Using the material below, return exactly the lines between the one holding "The p.Ile24Met edit" and the one holding "Problem: What happens when p.Leu20Ile", inclusive, and no others.

┄┄┄┄┄┄

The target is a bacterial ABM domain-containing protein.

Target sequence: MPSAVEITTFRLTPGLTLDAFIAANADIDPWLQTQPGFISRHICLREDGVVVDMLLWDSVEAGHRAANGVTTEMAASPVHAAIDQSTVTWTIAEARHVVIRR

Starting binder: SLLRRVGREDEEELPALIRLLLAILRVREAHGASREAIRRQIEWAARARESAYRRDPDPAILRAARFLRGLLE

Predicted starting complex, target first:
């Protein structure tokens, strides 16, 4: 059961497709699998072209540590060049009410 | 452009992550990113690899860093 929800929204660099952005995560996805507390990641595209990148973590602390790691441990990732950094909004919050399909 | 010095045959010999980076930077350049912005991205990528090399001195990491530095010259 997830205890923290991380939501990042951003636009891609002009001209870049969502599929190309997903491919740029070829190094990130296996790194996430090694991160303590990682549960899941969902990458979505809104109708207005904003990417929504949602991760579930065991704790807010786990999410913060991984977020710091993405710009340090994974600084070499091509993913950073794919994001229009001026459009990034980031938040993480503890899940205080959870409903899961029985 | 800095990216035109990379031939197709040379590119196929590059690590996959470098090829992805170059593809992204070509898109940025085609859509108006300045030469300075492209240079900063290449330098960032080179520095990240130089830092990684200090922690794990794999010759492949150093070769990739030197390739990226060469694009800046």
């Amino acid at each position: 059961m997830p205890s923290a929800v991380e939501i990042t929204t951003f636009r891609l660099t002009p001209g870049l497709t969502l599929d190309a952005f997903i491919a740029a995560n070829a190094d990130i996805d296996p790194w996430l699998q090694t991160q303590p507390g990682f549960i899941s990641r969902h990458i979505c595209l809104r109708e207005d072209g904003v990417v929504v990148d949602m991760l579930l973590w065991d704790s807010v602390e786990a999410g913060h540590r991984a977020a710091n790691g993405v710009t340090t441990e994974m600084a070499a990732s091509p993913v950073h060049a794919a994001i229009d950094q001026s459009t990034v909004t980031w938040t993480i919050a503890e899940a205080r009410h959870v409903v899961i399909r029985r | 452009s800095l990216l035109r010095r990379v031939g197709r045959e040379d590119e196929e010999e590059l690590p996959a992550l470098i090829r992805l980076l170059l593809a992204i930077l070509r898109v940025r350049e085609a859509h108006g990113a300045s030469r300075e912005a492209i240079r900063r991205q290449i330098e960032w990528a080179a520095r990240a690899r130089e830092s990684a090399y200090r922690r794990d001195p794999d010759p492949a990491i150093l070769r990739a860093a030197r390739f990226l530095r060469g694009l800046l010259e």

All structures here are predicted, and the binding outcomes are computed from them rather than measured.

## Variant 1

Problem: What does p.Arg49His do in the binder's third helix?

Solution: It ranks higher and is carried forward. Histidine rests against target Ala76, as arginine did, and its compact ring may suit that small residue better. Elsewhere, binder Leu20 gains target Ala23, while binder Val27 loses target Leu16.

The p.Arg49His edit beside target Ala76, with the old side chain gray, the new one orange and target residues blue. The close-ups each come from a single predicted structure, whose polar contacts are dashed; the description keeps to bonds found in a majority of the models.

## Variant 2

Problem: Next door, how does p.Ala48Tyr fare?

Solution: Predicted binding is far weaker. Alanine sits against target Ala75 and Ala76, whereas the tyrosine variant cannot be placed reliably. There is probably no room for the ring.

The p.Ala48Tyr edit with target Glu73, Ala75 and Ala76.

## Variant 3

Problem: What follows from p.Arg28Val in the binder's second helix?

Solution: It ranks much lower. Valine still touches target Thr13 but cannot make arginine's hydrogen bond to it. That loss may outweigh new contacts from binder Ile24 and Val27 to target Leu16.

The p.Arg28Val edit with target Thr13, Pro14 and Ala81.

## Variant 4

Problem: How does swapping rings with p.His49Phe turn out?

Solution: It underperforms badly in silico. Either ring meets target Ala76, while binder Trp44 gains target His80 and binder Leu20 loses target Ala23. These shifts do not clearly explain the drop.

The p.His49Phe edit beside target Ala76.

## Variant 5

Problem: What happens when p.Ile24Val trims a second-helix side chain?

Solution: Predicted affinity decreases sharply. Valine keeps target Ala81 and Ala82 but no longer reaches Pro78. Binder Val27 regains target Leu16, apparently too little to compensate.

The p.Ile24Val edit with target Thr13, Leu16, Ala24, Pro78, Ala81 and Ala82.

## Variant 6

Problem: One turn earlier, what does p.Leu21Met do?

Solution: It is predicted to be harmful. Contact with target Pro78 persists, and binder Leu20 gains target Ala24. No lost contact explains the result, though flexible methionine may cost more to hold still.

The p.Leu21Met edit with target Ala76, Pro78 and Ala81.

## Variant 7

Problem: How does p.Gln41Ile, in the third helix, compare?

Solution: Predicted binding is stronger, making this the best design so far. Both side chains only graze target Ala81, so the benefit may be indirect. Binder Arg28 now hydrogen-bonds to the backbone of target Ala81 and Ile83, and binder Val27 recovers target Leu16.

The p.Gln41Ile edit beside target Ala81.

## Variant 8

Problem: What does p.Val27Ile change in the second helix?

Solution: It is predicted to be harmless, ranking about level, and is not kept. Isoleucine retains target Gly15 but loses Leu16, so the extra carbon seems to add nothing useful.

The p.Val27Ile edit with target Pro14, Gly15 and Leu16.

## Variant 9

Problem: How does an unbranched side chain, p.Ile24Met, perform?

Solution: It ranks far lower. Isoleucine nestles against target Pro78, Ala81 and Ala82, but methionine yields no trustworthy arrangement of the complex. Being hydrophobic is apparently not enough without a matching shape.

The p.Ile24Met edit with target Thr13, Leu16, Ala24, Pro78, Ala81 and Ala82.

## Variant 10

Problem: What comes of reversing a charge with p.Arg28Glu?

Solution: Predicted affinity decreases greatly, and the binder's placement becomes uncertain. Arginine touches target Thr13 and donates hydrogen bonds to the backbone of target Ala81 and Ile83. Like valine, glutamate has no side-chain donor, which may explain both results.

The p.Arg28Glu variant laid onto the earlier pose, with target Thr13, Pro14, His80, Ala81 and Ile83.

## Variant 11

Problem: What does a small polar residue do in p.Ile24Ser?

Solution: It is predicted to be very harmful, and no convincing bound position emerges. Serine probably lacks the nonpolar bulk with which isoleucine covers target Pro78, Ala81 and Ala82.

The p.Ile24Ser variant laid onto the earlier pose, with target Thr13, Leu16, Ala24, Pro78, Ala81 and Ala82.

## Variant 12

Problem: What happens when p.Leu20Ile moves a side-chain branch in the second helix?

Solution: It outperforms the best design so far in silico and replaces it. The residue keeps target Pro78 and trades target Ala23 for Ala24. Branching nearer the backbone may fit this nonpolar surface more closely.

┄┄┄┄┄┄

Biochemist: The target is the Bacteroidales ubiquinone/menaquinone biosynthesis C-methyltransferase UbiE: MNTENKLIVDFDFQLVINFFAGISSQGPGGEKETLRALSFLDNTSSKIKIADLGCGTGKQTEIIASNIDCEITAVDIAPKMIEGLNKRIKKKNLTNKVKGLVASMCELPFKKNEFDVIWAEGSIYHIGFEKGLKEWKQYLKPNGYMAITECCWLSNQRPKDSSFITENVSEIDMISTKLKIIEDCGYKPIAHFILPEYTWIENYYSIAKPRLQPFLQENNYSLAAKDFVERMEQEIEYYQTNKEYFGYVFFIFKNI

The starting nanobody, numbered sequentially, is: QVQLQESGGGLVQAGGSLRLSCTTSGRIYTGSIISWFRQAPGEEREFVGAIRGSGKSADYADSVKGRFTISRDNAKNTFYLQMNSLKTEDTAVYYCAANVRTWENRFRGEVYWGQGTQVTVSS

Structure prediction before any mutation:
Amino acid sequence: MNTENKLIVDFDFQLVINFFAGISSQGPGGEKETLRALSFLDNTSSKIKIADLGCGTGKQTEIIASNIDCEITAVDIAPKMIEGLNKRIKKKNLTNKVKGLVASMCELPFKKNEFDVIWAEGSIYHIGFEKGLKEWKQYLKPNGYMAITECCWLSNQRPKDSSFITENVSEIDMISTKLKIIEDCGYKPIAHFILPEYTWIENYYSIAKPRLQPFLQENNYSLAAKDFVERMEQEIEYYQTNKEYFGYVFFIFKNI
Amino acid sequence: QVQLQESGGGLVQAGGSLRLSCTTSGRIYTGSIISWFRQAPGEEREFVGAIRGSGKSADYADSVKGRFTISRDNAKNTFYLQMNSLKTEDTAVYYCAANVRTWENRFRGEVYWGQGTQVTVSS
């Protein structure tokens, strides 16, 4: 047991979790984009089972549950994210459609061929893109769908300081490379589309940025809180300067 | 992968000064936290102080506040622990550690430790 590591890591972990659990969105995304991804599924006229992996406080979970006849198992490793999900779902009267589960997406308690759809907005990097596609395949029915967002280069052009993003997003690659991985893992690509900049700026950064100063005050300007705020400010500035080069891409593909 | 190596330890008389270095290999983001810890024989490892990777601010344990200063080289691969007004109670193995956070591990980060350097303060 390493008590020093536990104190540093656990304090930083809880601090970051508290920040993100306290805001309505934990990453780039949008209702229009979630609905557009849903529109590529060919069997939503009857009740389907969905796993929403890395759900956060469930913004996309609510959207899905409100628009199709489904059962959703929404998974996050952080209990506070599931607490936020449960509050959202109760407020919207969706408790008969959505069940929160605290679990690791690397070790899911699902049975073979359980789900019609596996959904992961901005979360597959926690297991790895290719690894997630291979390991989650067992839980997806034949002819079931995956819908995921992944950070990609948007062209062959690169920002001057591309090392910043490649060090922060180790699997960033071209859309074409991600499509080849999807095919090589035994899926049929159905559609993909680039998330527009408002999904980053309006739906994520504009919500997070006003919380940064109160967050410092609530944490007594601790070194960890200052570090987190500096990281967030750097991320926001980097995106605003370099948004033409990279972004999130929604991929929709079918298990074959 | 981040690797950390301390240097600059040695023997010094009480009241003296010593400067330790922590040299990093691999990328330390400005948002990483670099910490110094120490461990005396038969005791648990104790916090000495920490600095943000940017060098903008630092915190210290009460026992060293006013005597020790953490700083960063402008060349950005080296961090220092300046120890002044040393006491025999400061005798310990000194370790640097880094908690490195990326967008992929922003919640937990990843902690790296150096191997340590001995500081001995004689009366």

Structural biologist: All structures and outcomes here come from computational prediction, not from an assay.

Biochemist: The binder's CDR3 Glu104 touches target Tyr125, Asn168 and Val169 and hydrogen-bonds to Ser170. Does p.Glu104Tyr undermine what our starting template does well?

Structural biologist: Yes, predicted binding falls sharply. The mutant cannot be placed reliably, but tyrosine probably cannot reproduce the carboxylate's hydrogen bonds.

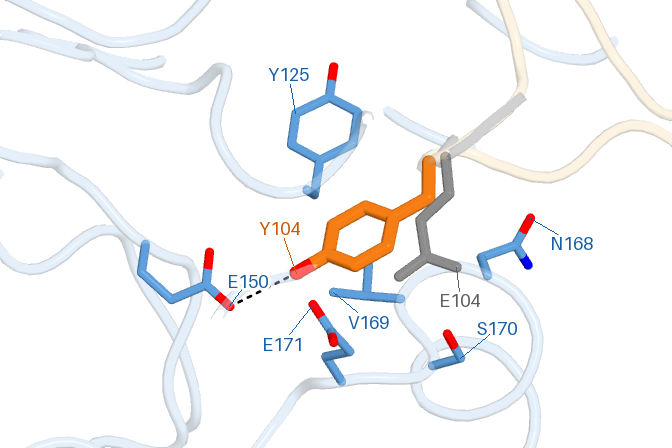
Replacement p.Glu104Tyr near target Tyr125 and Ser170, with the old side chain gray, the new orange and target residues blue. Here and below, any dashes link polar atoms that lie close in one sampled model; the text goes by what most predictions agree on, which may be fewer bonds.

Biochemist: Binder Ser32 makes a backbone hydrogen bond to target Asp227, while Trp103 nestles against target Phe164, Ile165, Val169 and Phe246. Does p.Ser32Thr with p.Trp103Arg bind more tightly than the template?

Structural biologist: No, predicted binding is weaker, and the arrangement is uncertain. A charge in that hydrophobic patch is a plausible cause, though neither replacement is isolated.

┄┄┄┄┄┄

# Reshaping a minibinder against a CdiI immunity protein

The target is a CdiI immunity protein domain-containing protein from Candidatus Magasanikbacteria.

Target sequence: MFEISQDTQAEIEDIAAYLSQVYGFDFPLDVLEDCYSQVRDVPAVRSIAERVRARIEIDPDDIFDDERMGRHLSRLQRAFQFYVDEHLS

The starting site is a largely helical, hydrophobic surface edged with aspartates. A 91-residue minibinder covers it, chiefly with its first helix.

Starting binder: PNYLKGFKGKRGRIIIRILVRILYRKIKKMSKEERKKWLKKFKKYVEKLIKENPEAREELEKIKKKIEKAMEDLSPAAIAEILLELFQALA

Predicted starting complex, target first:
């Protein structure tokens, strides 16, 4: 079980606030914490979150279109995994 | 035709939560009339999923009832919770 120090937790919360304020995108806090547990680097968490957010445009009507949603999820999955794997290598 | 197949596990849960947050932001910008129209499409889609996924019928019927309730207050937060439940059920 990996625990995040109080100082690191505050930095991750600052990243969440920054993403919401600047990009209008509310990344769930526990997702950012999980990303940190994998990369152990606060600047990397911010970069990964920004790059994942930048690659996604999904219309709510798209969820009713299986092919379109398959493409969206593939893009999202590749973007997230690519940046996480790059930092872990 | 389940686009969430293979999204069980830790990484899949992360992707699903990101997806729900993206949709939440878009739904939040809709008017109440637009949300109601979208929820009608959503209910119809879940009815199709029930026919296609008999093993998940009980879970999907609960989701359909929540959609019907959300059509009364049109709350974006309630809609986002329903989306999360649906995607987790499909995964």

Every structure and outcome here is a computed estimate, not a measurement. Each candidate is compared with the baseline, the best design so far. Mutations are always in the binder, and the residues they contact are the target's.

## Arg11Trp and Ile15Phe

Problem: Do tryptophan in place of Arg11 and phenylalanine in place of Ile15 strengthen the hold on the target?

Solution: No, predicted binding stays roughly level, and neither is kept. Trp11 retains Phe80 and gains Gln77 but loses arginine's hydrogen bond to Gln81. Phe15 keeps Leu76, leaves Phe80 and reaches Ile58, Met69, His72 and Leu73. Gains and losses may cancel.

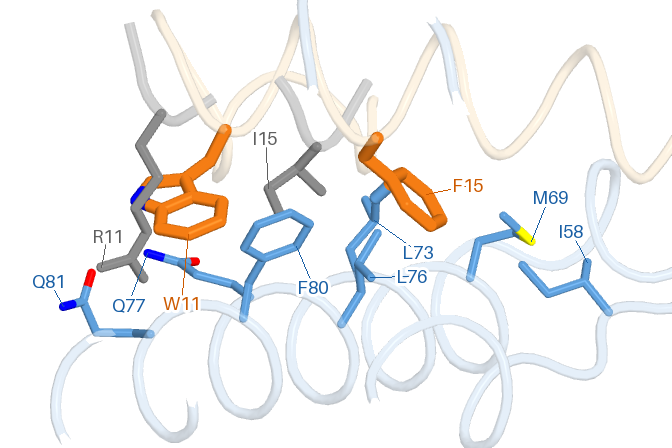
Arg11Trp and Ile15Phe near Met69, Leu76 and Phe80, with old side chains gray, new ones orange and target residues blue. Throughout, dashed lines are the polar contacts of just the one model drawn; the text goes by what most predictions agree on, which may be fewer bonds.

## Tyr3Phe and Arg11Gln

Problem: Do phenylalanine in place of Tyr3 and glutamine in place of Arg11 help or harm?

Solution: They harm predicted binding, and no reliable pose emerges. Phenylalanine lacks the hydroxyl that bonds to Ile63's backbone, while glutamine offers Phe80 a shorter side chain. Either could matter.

┄┄┄┄┄┄

§ Task answer
The p.Ile24Met edit with target Thr13, Leu16, Ala24, Pro78, Ala81 and Ala82.

## Variant 10

Problem: What comes of reversing a charge with p.Arg28Glu?

Solution: Predicted affinity decreases greatly, and the binder's placement becomes uncertain. Arginine touches target Thr13 and donates hydrogen bonds to the backbone of target Ala81 and Ile83. Like valine, glutamate has no side-chain donor, which may explain both results.

The p.Arg28Glu variant laid onto the earlier pose, with target Thr13, Pro14, His80, Ala81 and Ile83.

## Variant 11

Problem: What does a small polar residue do in p.Ile24Ser?

Solution: It is predicted to be very harmful, and no convincing bound position emerges. Serine probably lacks the nonpolar bulk with which isoleucine covers target Pro78, Ala81 and Ala82.

The p.Ile24Ser variant laid onto the earlier pose, with target Thr13, Leu16, Ala24, Pro78, Ala81 and Ala82.

## Variant 12

Problem: What happens when p.Leu20Ile moves a side-chain branch in the second helix?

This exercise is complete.